LPC to Rescind Landmark Status of Demolished Beth Hamedrash Hagadol Site

Posted on: June 11th, 2020 at 5:00 am by

Hollowed out by fire exactly three years ago, the Norfolk Street lot that hosted Beth Hamedrash Hagadol for over a century is closer to being de-landmarked. Another step toward massive re-development.

The Landmarks Preservation Commission reportedly voted last month to calendar a rescission vote for 60 Norfolk Street. Meaning, tearing down the protective designation that had been in place for decades, as there is no longer any architectural, historic, or cultural significance onsite.

These types of votes are apparently rare at the LPC, which will hear the case on June 30.

After the fire, May 2017

Congregation Beth Hamedrash Hagodol was the first American congregation established by immigrants from the Russian Empire, and was the oldest Russian Orthodox house of worship in the country. The historic Gothic Revival structure it occupied was built in 1850 as a Baptist church and purchased by the Beth Hamedrash Hagadol congregation in 1885 for $45,000 (about $1.2 million today). In its 1967 landmark designation, the LPC found that “Beth Hamedrash Hagadol Synagogue has a special character, special historical and aesthetic interest, and value as part of the development, heritage and cultural characteristics of New York City.”

Membership dwindled over the decades, and the shul finally shut in 2007. Current Rabbi Mendel Greenbaum left the property exposed to the elements, holding out for potential redevelopment. To that end, six years later, he petitioned the city to remove the protective status, but retreated.

Dec. 2010

In May 2017, a teenaged arsonist torched Beth Hamedrash Hagadol. The three-alarm fire was nearly absolute in its destruction, leaving behind one tower and a mountain of rubble. (It took another two years, and the death of a construction worker, for cleanup to complete.)

And a chance for new development.

Photo: Dattner Architects

In April, Dattner Architects filed paperwork to construct the two-tower development known as GO Broome, which sits adjacent to the wall of new buildings that is Essex Crossing.
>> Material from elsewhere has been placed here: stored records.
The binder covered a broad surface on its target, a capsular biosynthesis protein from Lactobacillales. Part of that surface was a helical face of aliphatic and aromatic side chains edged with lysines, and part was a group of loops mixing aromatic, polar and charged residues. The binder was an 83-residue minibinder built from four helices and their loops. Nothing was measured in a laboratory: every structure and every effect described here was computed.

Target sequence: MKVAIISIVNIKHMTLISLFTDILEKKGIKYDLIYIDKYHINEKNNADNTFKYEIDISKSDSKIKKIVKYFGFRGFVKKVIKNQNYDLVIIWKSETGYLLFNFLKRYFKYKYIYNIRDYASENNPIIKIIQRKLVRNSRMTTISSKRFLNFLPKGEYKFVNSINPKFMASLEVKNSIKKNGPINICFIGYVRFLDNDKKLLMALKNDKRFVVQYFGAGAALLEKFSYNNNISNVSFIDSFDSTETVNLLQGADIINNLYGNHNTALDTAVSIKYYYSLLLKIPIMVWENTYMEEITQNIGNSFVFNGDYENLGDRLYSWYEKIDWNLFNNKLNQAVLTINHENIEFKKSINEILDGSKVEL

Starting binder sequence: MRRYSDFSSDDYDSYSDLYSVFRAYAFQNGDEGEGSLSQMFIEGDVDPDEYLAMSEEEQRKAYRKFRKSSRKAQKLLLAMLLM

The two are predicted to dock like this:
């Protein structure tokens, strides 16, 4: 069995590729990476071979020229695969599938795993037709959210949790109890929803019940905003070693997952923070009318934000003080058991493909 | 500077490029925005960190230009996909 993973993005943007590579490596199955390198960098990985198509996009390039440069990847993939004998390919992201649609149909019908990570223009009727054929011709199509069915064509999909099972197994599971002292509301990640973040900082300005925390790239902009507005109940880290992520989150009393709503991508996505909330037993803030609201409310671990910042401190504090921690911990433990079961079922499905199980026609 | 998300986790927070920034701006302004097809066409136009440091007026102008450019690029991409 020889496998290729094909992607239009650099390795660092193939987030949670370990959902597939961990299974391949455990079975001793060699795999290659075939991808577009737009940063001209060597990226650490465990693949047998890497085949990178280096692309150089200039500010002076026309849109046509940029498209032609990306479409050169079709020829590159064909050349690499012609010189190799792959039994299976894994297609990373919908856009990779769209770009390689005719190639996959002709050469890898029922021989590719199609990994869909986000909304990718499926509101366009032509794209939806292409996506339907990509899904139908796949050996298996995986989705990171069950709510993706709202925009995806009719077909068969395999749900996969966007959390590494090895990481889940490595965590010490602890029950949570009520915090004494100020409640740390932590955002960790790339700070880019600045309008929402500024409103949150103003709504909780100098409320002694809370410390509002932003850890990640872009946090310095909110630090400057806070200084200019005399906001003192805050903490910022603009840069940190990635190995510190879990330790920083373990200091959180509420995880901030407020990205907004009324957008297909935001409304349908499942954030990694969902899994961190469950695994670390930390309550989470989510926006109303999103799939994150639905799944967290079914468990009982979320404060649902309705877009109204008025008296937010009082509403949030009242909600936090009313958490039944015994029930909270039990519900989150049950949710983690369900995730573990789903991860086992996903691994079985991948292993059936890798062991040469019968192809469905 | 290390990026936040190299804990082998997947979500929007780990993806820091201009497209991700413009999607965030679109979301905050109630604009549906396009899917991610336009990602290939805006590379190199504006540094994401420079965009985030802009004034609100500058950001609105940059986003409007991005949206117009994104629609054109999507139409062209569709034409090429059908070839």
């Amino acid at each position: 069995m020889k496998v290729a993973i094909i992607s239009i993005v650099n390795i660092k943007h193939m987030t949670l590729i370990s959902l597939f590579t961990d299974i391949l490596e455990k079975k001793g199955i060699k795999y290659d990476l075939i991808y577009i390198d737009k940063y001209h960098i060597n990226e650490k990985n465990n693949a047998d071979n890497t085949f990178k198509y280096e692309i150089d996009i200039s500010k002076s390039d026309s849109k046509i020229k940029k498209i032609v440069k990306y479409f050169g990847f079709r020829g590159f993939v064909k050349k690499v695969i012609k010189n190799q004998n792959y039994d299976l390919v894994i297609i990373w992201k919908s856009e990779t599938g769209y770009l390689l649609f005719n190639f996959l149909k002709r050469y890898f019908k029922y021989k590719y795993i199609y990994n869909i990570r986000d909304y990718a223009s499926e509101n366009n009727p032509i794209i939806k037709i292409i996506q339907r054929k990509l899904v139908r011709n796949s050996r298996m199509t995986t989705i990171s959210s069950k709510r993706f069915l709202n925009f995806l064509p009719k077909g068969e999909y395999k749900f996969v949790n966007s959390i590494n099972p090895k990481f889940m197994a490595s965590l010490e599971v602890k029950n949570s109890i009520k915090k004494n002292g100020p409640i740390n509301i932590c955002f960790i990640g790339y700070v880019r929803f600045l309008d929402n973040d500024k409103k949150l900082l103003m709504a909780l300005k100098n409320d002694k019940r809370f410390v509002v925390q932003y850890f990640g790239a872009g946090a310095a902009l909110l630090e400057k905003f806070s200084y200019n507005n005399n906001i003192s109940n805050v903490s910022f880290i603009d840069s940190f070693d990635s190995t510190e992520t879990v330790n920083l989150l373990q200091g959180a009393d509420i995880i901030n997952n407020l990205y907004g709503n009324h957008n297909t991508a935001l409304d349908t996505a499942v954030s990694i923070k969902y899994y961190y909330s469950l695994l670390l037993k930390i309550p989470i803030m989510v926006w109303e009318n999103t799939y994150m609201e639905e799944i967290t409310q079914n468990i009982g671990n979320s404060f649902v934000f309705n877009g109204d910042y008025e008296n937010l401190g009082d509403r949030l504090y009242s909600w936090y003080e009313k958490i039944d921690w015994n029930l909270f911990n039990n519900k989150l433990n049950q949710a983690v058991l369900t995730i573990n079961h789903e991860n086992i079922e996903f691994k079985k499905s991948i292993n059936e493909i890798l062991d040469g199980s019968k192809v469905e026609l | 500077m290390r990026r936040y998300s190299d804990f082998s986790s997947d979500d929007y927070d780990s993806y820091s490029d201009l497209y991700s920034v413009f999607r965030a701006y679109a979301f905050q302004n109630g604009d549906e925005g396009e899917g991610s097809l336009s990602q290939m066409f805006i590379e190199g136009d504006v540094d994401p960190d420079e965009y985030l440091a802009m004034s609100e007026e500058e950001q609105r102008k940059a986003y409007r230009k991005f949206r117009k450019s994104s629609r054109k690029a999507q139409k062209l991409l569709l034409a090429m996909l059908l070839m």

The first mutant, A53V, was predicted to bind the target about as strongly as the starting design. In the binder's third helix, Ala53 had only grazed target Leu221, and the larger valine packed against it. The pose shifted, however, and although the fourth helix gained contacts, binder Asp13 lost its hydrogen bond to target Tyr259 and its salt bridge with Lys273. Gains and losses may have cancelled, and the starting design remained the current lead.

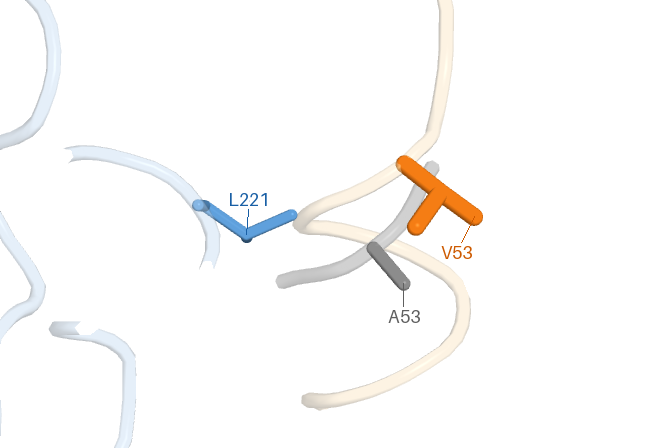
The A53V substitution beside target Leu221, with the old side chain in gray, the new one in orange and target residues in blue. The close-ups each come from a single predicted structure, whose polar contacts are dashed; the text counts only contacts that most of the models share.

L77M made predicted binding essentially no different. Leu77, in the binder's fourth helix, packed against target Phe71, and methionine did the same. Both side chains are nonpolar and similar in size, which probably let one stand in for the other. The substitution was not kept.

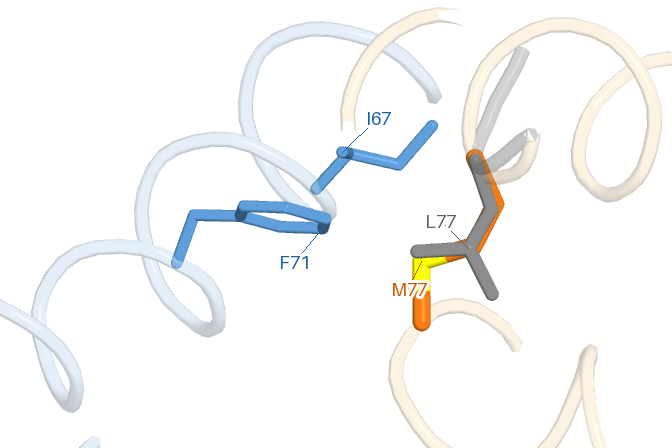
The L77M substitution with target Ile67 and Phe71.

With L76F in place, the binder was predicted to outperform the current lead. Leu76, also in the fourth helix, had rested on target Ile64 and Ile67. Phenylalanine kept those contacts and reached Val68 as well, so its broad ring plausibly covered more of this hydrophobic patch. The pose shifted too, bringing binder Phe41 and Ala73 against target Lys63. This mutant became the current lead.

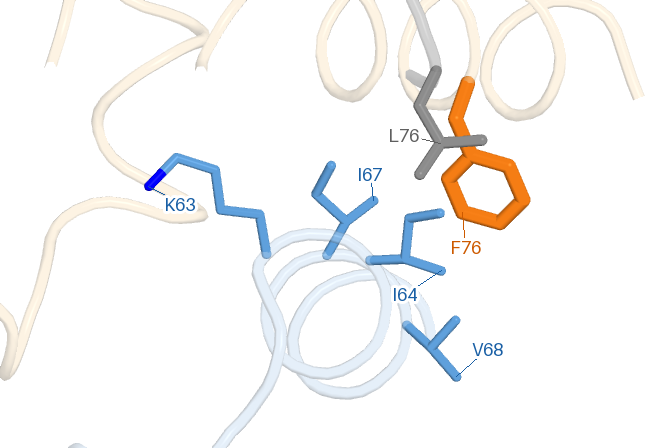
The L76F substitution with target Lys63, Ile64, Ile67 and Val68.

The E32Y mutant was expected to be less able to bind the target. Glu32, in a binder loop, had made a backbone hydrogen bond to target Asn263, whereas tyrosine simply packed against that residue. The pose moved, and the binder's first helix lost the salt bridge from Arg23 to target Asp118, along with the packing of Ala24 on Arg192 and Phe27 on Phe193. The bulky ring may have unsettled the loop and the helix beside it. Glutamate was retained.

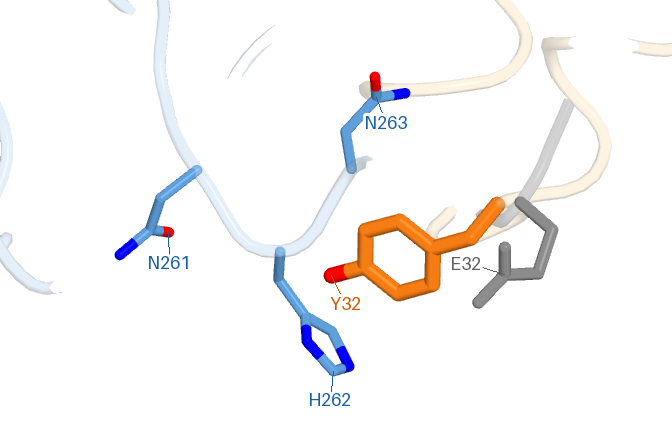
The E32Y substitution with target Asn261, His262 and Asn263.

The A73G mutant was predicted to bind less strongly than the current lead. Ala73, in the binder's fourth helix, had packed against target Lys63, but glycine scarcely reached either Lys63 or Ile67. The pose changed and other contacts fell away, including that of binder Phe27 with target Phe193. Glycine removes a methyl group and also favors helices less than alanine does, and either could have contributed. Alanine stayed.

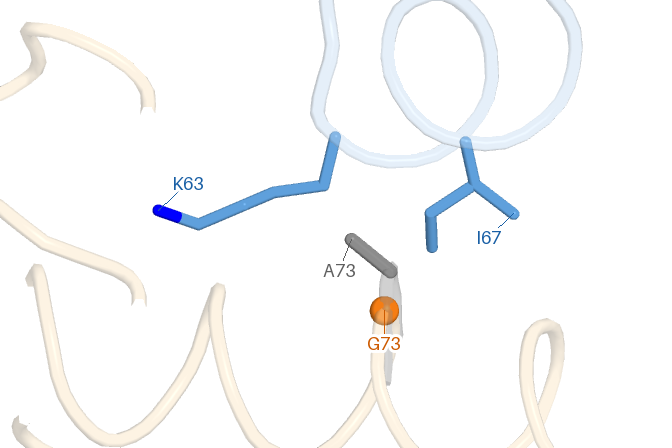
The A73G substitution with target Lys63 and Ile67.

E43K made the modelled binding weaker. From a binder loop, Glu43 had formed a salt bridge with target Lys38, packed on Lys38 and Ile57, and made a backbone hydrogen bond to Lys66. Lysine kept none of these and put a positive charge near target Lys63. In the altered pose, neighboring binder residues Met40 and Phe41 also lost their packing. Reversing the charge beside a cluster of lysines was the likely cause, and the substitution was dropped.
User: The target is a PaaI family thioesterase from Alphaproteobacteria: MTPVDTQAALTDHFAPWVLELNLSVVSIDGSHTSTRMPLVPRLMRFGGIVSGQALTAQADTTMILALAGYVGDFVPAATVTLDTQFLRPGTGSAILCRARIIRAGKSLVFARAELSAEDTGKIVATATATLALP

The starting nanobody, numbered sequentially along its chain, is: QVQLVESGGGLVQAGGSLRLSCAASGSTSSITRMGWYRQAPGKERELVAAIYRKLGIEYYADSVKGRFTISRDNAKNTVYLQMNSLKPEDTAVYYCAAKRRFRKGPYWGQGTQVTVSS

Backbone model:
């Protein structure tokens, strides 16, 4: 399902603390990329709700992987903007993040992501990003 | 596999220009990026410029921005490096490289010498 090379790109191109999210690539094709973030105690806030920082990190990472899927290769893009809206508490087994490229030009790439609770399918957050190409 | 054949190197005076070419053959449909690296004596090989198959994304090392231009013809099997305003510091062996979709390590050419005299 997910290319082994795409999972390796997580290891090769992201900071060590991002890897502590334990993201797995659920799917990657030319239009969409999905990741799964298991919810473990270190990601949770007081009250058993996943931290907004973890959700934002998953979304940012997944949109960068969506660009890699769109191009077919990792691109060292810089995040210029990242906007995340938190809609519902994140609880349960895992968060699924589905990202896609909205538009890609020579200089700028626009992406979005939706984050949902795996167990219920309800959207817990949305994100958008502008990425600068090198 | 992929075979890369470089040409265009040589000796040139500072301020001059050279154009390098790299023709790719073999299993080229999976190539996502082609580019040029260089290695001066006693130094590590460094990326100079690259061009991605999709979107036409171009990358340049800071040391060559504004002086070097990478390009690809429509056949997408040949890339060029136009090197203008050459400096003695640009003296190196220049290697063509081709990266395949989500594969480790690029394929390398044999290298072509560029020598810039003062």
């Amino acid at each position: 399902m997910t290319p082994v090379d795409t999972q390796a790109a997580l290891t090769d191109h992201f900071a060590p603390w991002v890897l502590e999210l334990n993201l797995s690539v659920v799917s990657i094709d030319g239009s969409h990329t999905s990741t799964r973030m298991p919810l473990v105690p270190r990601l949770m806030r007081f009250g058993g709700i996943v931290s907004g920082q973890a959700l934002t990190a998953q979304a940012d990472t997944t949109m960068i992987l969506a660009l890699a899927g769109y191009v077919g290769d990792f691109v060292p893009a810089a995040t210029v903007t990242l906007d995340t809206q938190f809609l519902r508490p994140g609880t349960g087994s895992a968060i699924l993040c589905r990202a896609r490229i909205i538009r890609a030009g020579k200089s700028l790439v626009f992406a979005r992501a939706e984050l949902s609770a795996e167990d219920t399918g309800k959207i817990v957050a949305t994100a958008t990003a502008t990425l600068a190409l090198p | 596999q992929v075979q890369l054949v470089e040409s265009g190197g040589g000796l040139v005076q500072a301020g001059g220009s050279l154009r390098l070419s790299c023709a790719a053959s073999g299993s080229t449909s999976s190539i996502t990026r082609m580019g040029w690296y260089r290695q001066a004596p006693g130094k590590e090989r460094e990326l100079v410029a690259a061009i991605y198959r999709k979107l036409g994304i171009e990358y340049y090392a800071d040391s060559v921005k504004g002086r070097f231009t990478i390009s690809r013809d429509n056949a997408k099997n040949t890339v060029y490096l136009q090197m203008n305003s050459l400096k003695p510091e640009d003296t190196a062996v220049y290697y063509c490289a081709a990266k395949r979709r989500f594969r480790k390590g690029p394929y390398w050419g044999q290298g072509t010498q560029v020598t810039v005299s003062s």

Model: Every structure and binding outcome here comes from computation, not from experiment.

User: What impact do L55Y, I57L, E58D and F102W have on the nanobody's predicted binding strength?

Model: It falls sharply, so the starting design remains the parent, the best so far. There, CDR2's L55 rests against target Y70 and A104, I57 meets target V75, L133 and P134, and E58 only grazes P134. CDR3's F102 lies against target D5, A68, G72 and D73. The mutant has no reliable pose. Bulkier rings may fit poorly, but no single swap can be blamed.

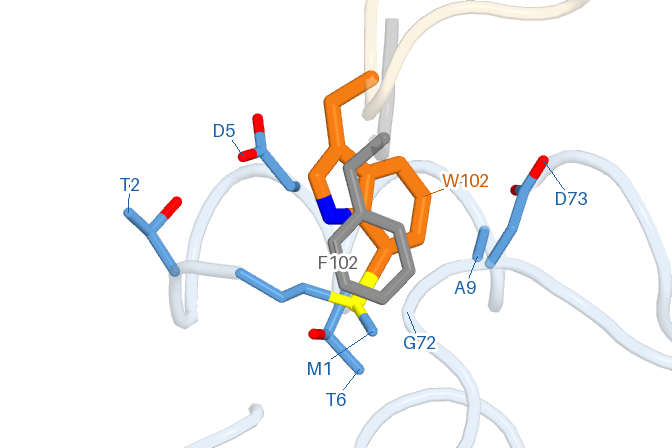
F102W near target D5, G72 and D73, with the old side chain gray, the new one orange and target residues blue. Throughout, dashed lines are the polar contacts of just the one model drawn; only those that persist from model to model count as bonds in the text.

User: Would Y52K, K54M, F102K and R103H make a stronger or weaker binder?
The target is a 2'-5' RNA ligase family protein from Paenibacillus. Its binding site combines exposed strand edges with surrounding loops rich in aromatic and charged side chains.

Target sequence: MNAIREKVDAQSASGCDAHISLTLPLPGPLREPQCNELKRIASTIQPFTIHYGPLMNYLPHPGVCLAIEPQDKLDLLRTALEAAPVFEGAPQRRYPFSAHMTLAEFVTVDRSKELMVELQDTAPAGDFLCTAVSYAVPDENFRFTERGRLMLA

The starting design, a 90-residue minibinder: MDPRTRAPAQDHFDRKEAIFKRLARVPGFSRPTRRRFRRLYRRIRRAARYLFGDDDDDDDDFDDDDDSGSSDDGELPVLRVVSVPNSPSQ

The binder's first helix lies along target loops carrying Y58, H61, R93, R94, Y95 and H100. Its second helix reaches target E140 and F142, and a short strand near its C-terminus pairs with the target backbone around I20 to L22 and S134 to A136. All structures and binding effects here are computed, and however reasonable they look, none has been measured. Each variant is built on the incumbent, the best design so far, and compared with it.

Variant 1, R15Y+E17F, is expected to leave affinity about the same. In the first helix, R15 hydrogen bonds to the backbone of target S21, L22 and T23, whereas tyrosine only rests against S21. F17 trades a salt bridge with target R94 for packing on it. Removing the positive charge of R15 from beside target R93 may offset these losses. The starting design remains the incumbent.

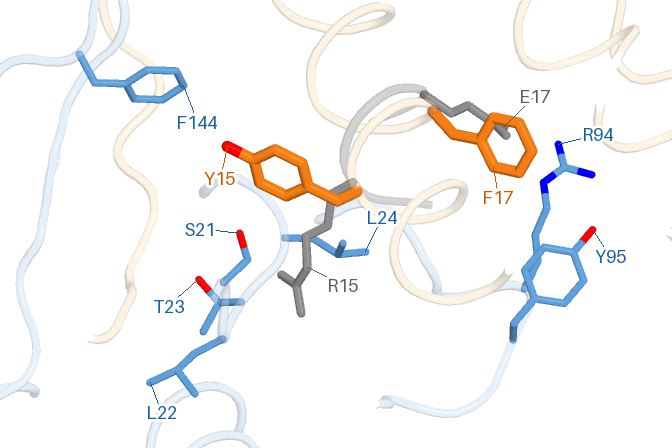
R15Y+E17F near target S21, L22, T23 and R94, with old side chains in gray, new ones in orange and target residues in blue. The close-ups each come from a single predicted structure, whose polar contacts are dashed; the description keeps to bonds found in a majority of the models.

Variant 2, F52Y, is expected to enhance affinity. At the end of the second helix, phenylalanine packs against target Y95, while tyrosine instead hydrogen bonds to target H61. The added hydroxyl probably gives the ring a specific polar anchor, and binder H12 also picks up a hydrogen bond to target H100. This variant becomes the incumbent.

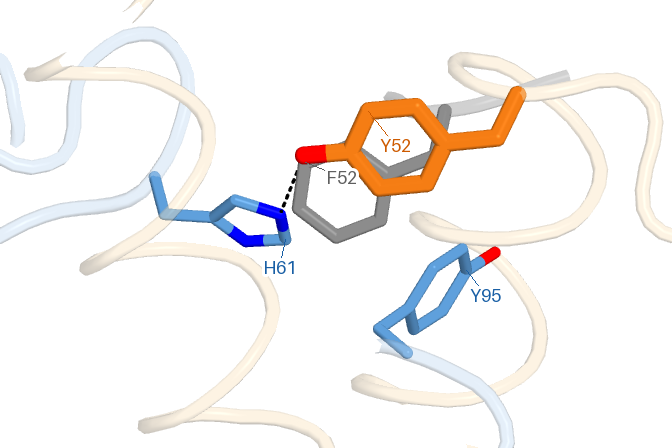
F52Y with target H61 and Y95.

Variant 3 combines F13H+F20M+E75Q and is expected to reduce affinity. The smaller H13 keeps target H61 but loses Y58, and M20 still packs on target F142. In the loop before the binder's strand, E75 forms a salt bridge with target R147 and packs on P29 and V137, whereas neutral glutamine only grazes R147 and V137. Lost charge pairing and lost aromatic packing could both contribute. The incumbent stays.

The filing came weeks after City Council approved the rezoning of this parcel to accommodate such a large mass of real estate.

It’s composed of nearly 520,000 square-feet, spread across 488 apartments, commercial retail, and community facilities. Of the unit tally, 115 residences are affordable housing for seniors. There is also a 4,000 square-foot commercial condo for Beth Hamedrash Hagodol.